Stored data entries
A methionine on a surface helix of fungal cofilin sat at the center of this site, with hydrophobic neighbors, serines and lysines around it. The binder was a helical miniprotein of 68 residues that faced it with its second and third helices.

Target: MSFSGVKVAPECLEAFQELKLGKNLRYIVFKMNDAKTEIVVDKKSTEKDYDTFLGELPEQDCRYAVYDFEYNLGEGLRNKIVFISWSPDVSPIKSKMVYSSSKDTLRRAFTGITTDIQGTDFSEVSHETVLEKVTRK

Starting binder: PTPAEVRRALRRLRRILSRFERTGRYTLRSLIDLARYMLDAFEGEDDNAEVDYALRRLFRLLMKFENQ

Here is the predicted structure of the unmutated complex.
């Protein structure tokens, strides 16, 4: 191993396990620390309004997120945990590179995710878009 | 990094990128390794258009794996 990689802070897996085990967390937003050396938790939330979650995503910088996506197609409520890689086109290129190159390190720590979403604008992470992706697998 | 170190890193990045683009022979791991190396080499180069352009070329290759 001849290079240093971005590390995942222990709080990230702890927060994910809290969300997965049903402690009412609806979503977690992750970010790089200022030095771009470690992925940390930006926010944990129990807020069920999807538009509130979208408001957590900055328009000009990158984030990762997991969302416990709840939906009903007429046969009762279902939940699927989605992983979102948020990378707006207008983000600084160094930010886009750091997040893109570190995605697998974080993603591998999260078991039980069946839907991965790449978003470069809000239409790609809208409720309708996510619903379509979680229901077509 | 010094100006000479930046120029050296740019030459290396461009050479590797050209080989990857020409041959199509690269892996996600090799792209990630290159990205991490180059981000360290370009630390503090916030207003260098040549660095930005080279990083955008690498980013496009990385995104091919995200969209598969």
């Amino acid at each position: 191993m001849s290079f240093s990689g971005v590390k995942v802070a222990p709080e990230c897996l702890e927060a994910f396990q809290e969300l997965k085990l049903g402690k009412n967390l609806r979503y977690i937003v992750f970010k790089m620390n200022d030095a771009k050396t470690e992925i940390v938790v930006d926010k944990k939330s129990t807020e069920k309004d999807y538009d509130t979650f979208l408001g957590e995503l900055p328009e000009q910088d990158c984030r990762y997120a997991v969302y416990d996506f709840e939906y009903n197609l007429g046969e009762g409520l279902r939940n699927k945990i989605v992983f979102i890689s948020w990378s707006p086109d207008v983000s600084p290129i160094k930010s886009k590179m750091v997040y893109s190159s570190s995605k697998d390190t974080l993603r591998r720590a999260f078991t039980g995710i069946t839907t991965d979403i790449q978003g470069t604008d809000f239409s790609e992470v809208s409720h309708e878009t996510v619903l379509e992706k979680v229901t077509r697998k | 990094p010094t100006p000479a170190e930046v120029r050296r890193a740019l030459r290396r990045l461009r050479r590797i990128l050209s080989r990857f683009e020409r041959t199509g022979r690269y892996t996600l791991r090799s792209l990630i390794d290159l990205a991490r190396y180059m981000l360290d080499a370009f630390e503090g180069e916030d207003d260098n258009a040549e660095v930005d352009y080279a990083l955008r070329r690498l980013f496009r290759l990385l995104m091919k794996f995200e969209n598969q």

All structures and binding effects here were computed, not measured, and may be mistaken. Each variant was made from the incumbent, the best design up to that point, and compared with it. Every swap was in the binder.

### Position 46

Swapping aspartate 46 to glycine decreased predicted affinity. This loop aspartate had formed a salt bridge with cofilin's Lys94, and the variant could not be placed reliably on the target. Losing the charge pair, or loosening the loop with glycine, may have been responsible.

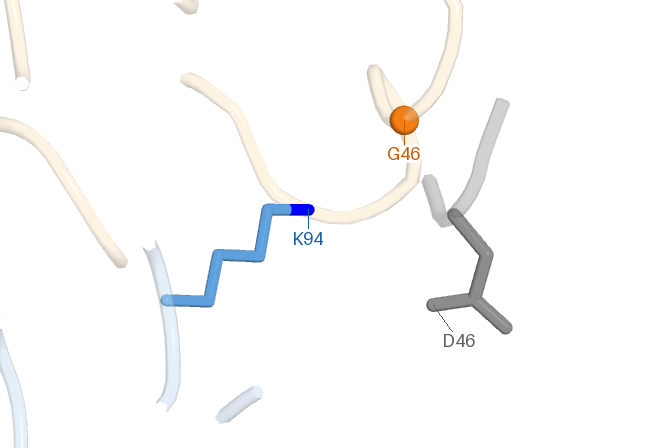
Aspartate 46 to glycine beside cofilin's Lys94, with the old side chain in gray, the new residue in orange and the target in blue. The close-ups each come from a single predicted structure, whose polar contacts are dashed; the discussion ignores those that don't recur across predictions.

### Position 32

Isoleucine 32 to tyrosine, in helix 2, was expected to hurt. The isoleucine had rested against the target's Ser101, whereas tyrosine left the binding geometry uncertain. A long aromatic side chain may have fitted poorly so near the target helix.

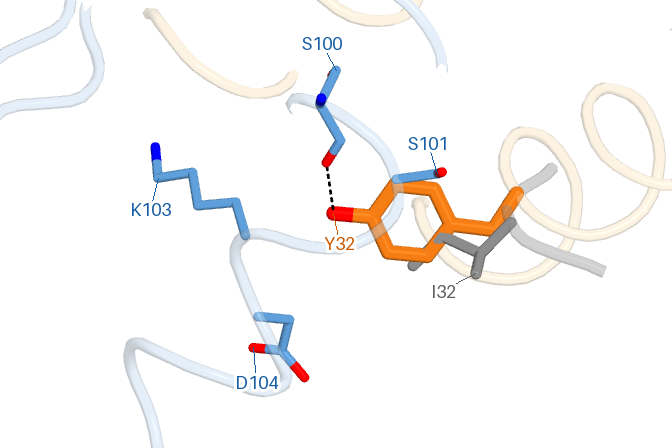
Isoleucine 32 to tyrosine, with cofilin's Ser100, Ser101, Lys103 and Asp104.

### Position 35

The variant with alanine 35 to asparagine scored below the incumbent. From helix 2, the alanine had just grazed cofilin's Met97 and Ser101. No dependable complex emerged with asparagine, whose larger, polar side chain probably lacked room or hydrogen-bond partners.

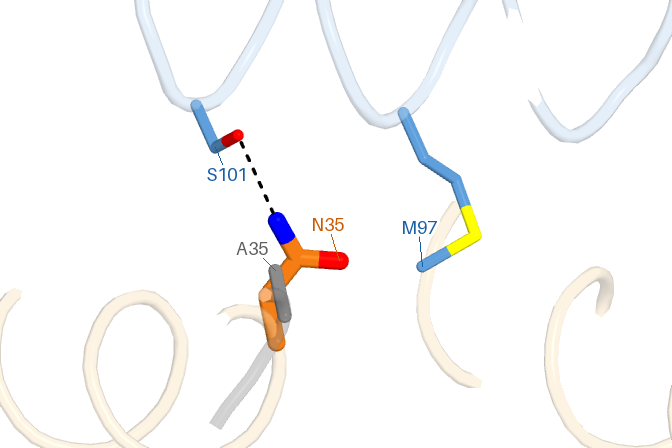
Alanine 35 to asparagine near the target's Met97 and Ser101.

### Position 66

Required work: Leaving every picture out, output the data exactly as it stands.

Answer box:
A methionine on a surface helix of fungal cofilin sat at the center of this site, with hydrophobic neighbors, serines and lysines around it. The binder was a helical miniprotein of 68 residues that faced it with its second and third helices.

Target: MSFSGVKVAPECLEAFQELKLGKNLRYIVFKMNDAKTEIVVDKKSTEKDYDTFLGELPEQDCRYAVYDFEYNLGEGLRNKIVFISWSPDVSPIKSKMVYSSSKDTLRRAFTGITTDIQGTDFSEVSHETVLEKVTRK

Starting binder: PTPAEVRRALRRLRRILSRFERTGRYTLRSLIDLARYMLDAFEGEDDNAEVDYALRRLFRLLMKFENQ

Here is the predicted structure of the unmutated complex.
């Protein structure tokens, strides 16, 4: 191993396990620390309004997120945990590179995710878009 | 990094990128390794258009794996 990689802070897996085990967390937003050396938790939330979650995503910088996506197609409520890689086109290129190159390190720590979403604008992470992706697998 | 170190890193990045683009022979791991190396080499180069352009070329290759 001849290079240093971005590390995942222990709080990230702890927060994910809290969300997965049903402690009412609806979503977690992750970010790089200022030095771009470690992925940390930006926010944990129990807020069920999807538009509130979208408001957590900055328009000009990158984030990762997991969302416990709840939906009903007429046969009762279902939940699927989605992983979102948020990378707006207008983000600084160094930010886009750091997040893109570190995605697998974080993603591998999260078991039980069946839907991965790449978003470069809000239409790609809208409720309708996510619903379509979680229901077509 | 010094100006000479930046120029050296740019030459290396461009050479590797050209080989990857020409041959199509690269892996996600090799792209990630290159990205991490180059981000360290370009630390503090916030207003260098040549660095930005080279990083955008690498980013496009990385995104091919995200969209598969």
């Amino acid at each position: 191993m001849s290079f240093s990689g971005v590390k995942v802070a222990p709080e990230c897996l702890e927060a994910f396990q809290e969300l997965k085990l049903g402690k009412n967390l609806r979503y977690i937003v992750f970010k790089m620390n200022d030095a771009k050396t470690e992925i940390v938790v930006d926010k944990k939330s129990t807020e069920k309004d999807y538009d509130t979650f979208l408001g957590e995503l900055p328009e000009q910088d990158c984030r990762y997120a997991v969302y416990d996506f709840e939906y009903n197609l007429g046969e009762g409520l279902r939940n699927k945990i989605v992983f979102i890689s948020w990378s707006p086109d207008v983000s600084p290129i160094k930010s886009k590179m750091v997040y893109s190159s570190s995605k697998d390190t974080l993603r591998r720590a999260f078991t039980g995710i069946t839907t991965d979403i790449q978003g470069t604008d809000f239409s790609e992470v809208s409720h309708e878009t996510v619903l379509e992706k979680v229901t077509r697998k | 990094p010094t100006p000479a170190e930046v120029r050296r890193a740019l030459r290396r990045l461009r050479r590797i990128l050209s080989r990857f683009e020409r041959t199509g022979r690269y892996t996600l791991r090799s792209l990630i390794d290159l990205a991490r190396y180059m981000l360290d080499a370009f630390e503090g180069e916030d207003d260098n258009a040549e660095v930005d352009y080279a990083l955008r070329r690498l980013f496009r290759l990385l995104m091919k794996f995200e969209n598969q």

All structures and binding effects here were computed, not measured, and may be mistaken. Each variant was made from the incumbent, the best design up to that point, and compared with it. Every swap was in the binder.

### Position 46

Swapping aspartate 46 to glycine decreased predicted affinity. This loop aspartate had formed a salt bridge with cofilin's Lys94, and the variant could not be placed reliably on the target. Losing the charge pair, or loosening the loop with glycine, may have been responsible.

Aspartate 46 to glycine beside cofilin's Lys94, with the old side chain in gray, the new residue in orange and the target in blue. The close-ups each come from a single predicted structure, whose polar contacts are dashed; the discussion ignores those that don't recur across predictions.

### Position 32

Isoleucine 32 to tyrosine, in helix 2, was expected to hurt. The isoleucine had rested against the target's Ser101, whereas tyrosine left the binding geometry uncertain. A long aromatic side chain may have fitted poorly so near the target helix.

Isoleucine 32 to tyrosine, with cofilin's Ser100, Ser101, Lys103 and Asp104.

### Position 35

The variant with alanine 35 to asparagine scored below the incumbent. From helix 2, the alanine had just grazed cofilin's Met97 and Ser101. No dependable complex emerged with asparagine, whose larger, polar side chain probably lacked room or hydrogen-bond partners.

Alanine 35 to asparagine near the target's Met97 and Ser101.

### Position 66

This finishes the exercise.